Items from a data source
::::::
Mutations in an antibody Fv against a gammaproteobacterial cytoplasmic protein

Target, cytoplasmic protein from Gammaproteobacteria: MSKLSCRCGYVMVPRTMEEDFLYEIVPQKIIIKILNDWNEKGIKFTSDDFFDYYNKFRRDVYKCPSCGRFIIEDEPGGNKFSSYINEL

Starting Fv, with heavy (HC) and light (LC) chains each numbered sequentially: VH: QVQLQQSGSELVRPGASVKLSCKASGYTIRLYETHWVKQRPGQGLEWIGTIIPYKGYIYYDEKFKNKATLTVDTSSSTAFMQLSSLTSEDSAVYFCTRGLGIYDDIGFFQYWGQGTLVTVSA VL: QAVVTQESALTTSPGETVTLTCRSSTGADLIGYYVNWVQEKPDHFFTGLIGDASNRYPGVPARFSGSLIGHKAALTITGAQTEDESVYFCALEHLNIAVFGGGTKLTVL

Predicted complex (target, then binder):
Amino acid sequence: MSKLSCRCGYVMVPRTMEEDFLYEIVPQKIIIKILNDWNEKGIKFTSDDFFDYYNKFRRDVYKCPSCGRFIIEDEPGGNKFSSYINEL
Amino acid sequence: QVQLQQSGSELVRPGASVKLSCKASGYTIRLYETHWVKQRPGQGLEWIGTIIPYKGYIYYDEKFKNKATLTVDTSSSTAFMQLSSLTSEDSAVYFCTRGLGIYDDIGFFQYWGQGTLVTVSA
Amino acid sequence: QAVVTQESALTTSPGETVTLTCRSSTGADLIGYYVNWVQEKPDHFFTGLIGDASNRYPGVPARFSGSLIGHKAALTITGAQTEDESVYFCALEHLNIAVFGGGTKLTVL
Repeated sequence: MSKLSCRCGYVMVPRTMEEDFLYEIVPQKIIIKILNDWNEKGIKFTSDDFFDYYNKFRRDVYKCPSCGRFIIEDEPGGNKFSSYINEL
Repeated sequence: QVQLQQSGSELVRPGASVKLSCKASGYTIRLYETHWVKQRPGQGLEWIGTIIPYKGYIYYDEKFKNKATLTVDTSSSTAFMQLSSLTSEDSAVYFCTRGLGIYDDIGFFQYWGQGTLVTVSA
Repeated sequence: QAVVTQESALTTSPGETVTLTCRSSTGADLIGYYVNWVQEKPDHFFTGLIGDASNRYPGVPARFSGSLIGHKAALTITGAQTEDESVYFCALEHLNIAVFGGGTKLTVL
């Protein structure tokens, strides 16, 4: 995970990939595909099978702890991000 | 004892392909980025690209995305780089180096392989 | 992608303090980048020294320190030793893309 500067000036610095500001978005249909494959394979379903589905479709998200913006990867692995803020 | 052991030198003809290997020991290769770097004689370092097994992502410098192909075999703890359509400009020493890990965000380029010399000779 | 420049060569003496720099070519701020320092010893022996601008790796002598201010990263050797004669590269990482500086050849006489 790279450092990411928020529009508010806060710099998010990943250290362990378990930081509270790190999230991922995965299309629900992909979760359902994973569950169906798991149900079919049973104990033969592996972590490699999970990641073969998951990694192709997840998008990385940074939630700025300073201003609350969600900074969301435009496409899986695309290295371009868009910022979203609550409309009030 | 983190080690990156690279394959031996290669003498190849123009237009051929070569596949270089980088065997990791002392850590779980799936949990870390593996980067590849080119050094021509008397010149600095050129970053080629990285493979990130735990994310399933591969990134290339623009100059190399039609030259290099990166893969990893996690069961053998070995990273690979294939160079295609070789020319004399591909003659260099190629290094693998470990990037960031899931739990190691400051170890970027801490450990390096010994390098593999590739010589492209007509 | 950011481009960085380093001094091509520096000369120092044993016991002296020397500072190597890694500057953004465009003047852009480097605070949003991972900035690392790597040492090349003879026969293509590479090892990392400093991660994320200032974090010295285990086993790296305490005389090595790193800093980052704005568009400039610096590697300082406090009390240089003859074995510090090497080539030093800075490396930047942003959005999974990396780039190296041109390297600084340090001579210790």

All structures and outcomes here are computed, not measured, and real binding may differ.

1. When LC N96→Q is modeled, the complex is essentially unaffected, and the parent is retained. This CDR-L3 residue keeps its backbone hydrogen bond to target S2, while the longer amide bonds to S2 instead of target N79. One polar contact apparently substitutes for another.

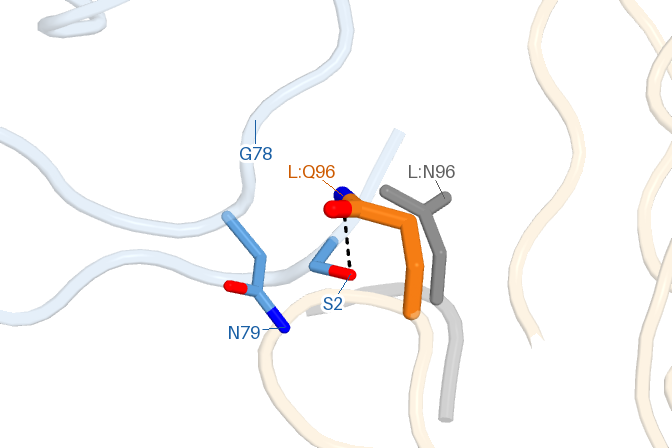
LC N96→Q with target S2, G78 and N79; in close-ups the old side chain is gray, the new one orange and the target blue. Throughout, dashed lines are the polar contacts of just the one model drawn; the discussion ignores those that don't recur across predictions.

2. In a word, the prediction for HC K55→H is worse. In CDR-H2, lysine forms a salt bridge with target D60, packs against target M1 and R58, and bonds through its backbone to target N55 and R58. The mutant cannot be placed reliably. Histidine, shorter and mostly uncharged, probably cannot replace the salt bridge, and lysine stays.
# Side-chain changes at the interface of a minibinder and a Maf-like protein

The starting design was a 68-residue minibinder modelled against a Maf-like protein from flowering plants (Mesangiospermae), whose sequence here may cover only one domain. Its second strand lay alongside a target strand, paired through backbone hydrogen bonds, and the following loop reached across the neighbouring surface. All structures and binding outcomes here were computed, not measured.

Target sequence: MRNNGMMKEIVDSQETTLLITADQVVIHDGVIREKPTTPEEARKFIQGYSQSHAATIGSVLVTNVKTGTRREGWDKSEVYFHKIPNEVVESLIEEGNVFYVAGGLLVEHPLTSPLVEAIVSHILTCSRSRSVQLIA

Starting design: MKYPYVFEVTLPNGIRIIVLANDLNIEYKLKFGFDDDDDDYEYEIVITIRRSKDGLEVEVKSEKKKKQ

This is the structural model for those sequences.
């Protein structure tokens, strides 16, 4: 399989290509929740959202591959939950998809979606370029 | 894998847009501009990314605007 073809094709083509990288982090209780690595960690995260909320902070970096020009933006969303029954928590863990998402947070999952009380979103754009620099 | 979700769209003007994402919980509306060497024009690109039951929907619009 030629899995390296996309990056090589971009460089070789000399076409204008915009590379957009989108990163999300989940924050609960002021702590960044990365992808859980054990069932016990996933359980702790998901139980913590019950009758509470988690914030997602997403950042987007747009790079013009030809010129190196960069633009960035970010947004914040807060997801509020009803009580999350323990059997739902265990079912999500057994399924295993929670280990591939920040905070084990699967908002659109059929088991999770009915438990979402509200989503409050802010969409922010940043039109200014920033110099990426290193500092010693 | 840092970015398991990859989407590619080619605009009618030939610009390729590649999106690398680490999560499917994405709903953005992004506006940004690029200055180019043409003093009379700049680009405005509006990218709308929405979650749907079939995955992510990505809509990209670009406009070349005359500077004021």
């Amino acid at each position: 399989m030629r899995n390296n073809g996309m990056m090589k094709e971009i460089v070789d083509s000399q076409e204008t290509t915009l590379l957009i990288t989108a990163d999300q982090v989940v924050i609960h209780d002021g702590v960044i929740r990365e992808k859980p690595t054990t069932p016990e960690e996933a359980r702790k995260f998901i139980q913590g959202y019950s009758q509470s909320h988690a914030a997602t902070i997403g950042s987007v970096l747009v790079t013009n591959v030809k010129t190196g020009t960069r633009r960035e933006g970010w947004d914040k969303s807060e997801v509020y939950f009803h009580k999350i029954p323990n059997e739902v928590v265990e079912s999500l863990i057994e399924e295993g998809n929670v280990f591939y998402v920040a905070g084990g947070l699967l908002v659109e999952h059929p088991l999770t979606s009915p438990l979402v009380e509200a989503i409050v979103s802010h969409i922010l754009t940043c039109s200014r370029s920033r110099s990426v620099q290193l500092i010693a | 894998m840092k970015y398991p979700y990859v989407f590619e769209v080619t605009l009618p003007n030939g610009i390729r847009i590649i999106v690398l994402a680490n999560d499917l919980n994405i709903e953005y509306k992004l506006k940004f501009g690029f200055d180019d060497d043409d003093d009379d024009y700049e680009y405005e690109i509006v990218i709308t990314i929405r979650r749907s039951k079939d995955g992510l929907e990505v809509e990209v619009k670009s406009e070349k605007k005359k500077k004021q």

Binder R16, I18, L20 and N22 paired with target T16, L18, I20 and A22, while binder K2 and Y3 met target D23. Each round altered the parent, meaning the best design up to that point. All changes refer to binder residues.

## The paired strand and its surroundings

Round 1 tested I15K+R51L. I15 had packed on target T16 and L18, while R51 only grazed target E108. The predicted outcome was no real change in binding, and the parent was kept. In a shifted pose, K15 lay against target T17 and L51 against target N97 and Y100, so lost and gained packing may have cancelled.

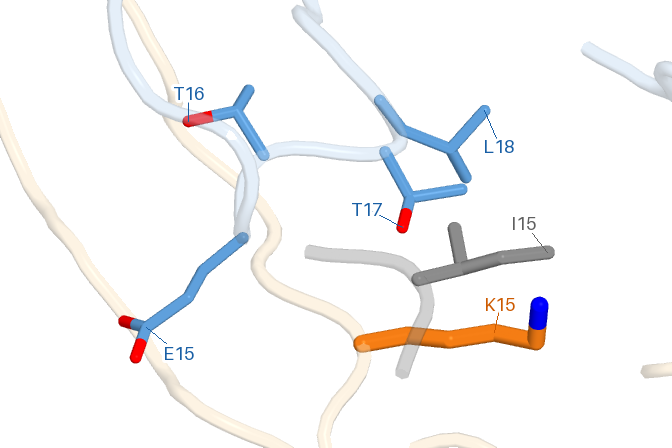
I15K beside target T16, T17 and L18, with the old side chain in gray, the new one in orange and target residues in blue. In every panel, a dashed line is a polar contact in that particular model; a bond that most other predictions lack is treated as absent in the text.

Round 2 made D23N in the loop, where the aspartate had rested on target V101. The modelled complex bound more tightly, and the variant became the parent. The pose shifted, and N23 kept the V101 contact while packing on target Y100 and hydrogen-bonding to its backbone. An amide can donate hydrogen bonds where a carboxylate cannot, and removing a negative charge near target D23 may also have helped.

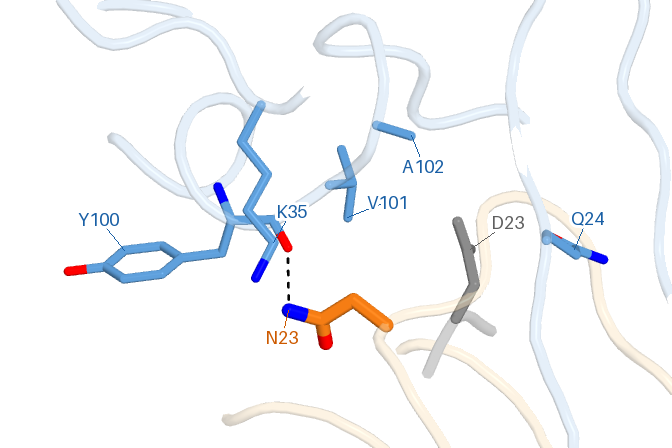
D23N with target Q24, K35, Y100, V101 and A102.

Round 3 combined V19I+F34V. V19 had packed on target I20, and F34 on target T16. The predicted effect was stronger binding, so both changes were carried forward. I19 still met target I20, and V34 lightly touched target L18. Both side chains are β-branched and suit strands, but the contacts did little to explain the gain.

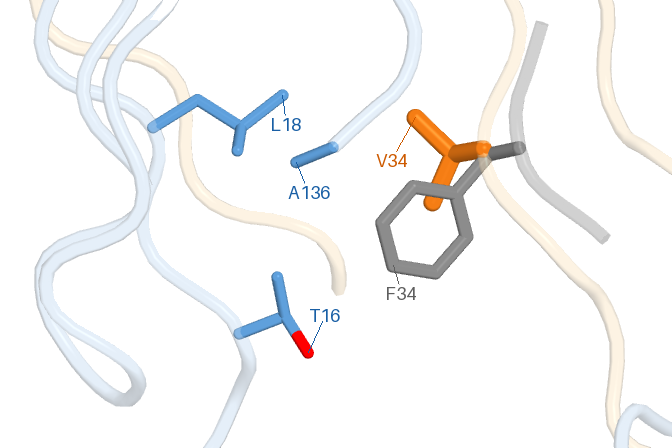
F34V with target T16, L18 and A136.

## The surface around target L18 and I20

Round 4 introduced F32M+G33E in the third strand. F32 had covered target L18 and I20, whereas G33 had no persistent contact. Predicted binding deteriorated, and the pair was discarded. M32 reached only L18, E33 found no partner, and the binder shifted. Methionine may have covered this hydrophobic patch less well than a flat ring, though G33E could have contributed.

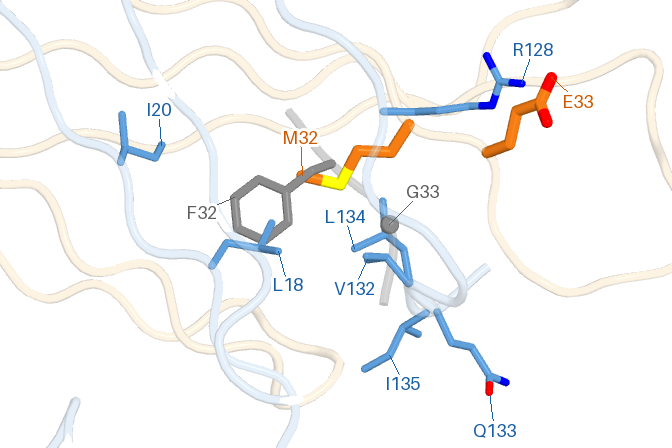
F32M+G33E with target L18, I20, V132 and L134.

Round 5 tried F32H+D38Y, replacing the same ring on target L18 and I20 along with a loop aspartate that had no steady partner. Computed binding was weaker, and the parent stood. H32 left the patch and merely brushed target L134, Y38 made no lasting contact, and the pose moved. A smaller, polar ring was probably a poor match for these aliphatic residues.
::::::
▶ [Your goal]
Find the word "blue" in the entries, then copy out every line that has it.

▶ [Output of the task]
LC N96→Q with target S2, G78 and N79; in close-ups the old side chain is gray, the new one orange and the target blue. Throughout, dashed lines are the polar contacts of just the one model drawn; the discussion ignores those that don't recur across predictions.
I15K beside target T16, T17 and L18, with the old side chain in gray, the new one in orange and target residues in blue. In every panel, a dashed line is a polar contact in that particular model; a bond that most other predictions lack is treated as absent in the text.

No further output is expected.